__Entries provided__.
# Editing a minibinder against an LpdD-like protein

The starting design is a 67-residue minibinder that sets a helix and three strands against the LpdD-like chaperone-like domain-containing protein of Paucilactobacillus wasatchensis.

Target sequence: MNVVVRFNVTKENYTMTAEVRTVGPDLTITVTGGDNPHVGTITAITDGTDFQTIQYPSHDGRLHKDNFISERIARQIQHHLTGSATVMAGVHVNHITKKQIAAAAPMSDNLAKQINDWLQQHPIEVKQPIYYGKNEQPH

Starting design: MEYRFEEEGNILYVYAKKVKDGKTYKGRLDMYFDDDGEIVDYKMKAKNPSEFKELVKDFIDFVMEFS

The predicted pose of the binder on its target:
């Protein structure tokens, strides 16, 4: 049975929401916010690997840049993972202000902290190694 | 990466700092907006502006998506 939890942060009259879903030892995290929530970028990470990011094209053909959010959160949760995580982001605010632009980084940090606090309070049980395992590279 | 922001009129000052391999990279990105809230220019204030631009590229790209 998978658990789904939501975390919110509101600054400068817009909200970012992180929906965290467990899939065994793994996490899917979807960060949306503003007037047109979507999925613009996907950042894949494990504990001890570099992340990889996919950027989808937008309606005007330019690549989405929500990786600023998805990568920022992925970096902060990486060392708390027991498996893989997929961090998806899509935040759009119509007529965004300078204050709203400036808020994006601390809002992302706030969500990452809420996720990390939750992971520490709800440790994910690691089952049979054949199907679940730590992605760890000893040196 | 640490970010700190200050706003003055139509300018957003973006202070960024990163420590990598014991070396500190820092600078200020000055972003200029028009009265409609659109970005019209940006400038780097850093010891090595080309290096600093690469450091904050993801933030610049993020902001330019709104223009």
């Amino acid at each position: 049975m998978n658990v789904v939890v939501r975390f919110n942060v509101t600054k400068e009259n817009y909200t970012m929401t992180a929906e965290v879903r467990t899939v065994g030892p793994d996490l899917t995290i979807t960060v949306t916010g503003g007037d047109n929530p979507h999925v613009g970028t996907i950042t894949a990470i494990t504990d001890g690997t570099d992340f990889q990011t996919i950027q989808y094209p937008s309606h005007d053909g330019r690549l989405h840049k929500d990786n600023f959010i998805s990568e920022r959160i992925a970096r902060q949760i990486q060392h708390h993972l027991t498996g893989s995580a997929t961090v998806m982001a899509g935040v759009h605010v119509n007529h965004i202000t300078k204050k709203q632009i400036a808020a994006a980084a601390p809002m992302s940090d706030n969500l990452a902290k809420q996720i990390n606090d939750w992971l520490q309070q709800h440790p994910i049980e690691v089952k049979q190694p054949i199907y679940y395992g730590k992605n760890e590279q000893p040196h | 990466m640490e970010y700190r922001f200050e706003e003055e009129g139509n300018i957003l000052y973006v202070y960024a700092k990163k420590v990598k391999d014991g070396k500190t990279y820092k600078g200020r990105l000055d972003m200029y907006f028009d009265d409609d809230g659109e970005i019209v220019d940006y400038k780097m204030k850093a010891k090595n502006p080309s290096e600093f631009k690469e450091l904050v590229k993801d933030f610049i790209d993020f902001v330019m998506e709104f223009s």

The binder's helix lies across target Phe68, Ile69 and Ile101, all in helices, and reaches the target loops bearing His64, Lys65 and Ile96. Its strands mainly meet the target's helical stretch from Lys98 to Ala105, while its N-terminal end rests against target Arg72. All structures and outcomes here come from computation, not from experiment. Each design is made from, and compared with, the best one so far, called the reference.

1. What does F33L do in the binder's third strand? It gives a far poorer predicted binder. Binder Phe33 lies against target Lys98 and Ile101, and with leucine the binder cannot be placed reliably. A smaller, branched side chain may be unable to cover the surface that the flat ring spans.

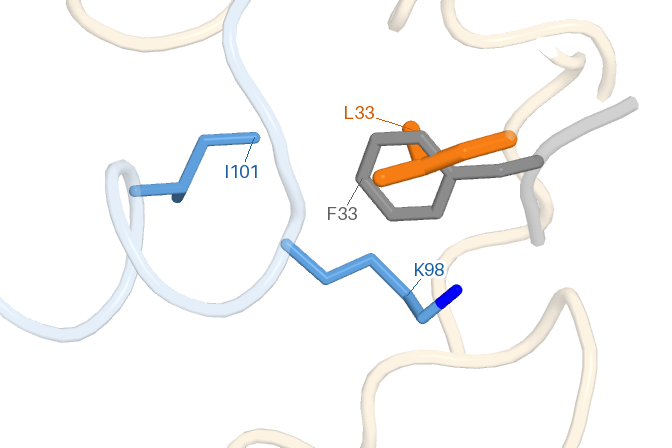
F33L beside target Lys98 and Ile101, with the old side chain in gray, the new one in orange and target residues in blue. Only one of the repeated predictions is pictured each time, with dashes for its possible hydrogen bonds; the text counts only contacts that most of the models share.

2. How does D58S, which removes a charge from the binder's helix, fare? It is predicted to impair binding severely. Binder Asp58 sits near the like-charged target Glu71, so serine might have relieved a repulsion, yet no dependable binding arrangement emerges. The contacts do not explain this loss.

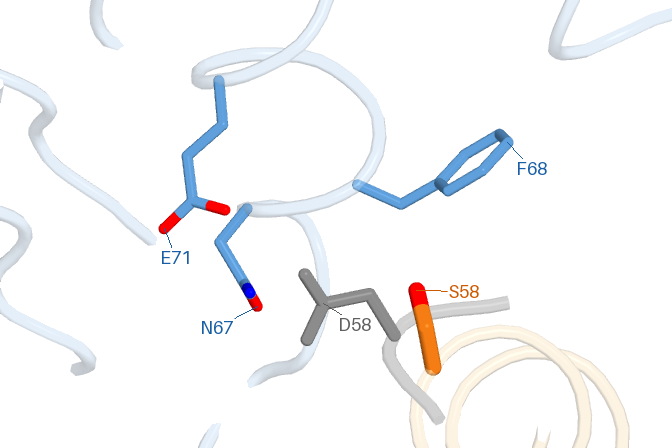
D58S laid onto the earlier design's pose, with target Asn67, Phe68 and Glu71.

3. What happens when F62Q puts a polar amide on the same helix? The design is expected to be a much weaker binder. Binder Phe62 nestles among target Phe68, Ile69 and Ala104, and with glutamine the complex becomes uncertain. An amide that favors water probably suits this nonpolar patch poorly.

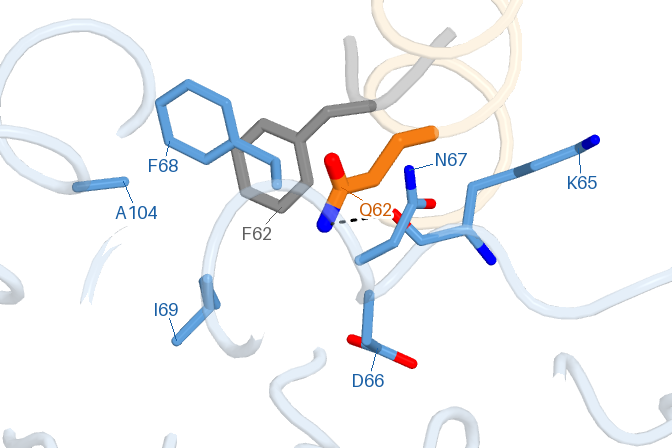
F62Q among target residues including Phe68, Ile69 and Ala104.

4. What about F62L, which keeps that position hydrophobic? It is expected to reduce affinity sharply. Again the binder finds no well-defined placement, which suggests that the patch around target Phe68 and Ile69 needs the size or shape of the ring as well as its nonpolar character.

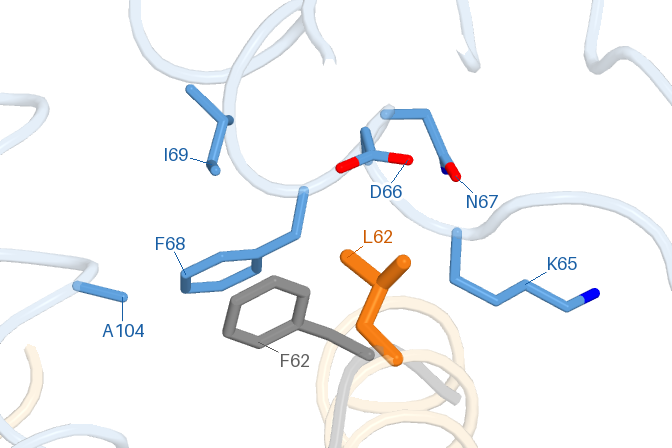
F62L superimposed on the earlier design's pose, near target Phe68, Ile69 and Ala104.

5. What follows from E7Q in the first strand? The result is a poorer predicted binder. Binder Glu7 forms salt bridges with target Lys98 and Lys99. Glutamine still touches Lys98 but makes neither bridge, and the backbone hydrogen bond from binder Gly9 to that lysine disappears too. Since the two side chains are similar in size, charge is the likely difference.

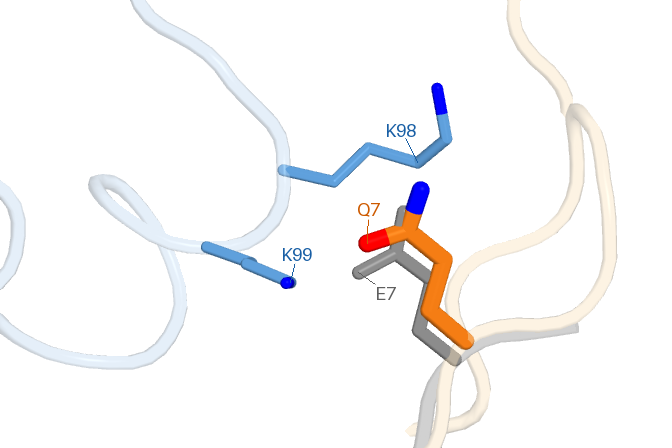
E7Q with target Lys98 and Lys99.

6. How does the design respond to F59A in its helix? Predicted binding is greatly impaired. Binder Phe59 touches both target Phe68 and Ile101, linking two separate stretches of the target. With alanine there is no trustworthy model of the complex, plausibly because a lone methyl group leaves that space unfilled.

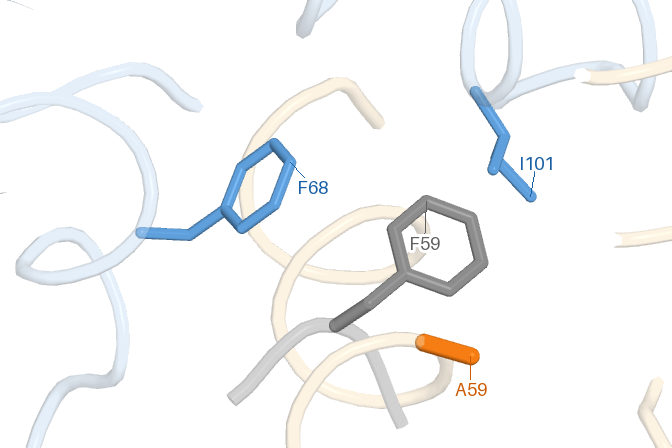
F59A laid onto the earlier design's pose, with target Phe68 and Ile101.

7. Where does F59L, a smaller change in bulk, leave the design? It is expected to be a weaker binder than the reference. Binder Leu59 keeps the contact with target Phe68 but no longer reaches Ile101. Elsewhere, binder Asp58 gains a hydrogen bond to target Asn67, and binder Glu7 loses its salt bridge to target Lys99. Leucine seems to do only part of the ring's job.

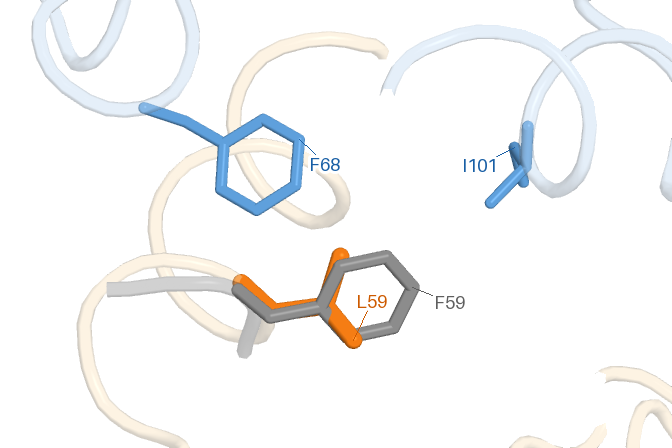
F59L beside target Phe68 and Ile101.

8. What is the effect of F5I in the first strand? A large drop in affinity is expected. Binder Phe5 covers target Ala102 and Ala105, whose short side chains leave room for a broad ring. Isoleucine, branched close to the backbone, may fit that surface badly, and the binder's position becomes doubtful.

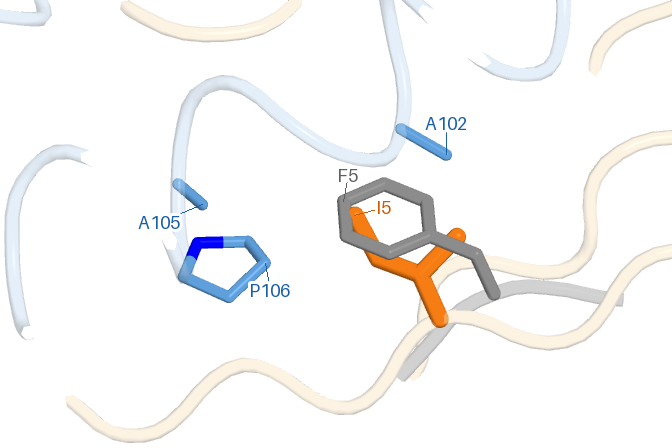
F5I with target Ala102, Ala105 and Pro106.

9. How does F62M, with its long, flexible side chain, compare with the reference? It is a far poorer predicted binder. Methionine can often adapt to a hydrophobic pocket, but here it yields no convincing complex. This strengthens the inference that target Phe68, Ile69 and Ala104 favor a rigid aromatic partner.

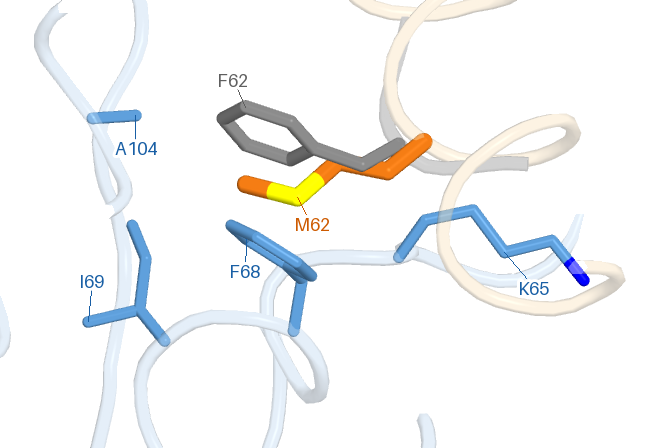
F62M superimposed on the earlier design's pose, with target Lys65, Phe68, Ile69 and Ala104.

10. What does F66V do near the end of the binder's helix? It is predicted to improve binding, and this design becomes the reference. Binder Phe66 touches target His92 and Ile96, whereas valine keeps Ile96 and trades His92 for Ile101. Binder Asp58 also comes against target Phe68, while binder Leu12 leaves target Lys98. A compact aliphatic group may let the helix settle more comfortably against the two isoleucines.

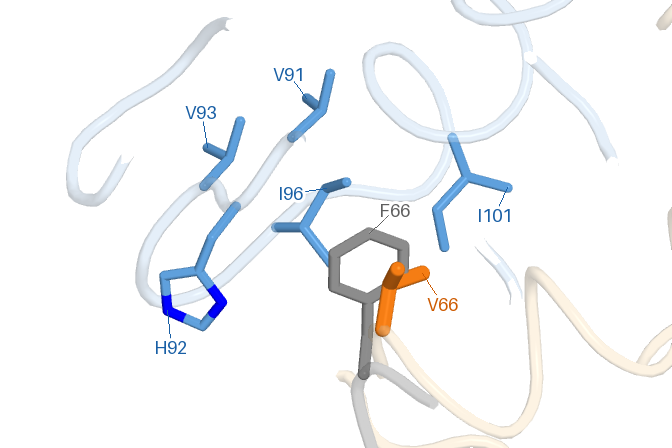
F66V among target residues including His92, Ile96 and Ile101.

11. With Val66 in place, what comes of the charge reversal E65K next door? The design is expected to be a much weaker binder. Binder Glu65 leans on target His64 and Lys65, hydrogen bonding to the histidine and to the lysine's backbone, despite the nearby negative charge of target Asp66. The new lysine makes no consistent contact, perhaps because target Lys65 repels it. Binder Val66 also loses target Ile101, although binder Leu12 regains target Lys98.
--
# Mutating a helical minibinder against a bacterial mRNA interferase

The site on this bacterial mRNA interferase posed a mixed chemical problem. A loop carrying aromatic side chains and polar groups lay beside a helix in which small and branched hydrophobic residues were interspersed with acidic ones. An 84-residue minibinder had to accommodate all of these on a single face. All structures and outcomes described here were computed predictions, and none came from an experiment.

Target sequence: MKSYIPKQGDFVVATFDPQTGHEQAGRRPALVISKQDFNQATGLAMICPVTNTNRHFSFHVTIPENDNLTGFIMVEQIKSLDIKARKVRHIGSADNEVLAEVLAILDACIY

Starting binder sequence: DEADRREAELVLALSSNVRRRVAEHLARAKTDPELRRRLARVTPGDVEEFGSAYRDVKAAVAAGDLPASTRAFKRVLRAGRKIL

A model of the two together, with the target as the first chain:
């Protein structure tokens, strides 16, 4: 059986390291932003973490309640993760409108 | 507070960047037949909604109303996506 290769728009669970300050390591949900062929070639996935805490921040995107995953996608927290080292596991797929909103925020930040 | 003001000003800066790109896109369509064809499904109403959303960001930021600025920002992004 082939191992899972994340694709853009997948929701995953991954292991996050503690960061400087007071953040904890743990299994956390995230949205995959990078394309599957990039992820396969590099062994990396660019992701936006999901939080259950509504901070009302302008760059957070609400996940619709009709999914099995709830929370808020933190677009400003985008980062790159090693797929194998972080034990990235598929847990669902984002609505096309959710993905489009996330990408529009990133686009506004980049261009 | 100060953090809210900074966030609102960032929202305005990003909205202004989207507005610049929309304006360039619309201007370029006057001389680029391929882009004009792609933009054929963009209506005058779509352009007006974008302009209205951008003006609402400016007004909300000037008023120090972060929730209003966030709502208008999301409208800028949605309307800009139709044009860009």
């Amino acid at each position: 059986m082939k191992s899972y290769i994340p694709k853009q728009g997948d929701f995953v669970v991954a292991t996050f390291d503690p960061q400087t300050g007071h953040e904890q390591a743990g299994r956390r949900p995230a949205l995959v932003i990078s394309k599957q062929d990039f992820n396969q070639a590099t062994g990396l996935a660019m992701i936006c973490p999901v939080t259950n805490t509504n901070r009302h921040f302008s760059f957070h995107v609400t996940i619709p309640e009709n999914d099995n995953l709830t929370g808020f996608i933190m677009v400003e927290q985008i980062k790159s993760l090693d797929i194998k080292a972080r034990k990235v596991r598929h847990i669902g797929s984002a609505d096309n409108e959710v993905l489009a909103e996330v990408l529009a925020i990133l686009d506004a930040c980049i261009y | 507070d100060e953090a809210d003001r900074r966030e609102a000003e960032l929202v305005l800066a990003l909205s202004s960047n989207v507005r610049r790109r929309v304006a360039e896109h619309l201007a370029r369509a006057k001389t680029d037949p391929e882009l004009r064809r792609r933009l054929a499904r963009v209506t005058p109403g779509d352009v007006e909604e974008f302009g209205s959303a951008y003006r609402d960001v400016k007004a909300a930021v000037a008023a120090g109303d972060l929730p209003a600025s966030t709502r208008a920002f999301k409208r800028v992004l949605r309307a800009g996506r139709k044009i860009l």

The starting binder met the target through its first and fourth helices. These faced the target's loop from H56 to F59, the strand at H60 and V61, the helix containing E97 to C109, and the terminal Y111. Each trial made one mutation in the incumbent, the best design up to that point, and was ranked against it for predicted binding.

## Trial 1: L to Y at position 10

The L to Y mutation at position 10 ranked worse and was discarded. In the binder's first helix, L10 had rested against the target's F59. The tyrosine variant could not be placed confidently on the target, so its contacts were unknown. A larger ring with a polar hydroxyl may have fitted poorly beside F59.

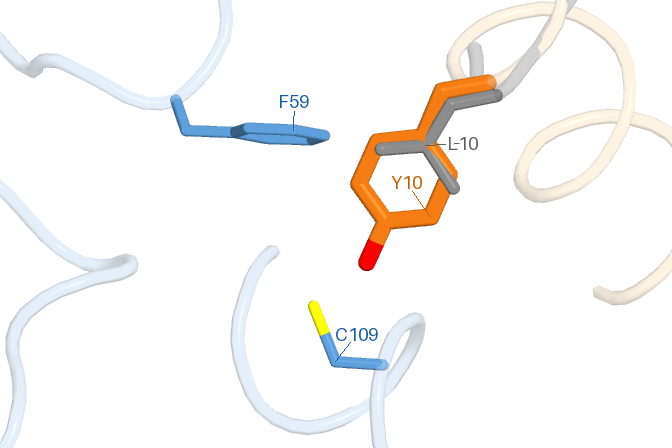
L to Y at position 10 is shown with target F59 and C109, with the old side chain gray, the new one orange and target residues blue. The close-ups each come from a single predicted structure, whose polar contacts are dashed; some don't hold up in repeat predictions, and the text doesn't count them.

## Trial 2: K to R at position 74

__Prompt__.
Your task is to return each line of the data above that contains the string "sequence".

__Response to this task__.
Target sequence: MNVVVRFNVTKENYTMTAEVRTVGPDLTITVTGGDNPHVGTITAITDGTDFQTIQYPSHDGRLHKDNFISERIARQIQHHLTGSATVMAGVHVNHITKKQIAAAAPMSDNLAKQINDWLQQHPIEVKQPIYYGKNEQPH
Target sequence: MKSYIPKQGDFVVATFDPQTGHEQAGRRPALVISKQDFNQATGLAMICPVTNTNRHFSFHVTIPENDNLTGFIMVEQIKSLDIKARKVRHIGSADNEVLAEVLAILDACIY
Starting binder sequence: DEADRREAELVLALSSNVRRRVAEHLARAKTDPELRRRLARVTPGDVEEFGSAYRDVKAAVAAGDLPASTRAFKRVLRAGRKIL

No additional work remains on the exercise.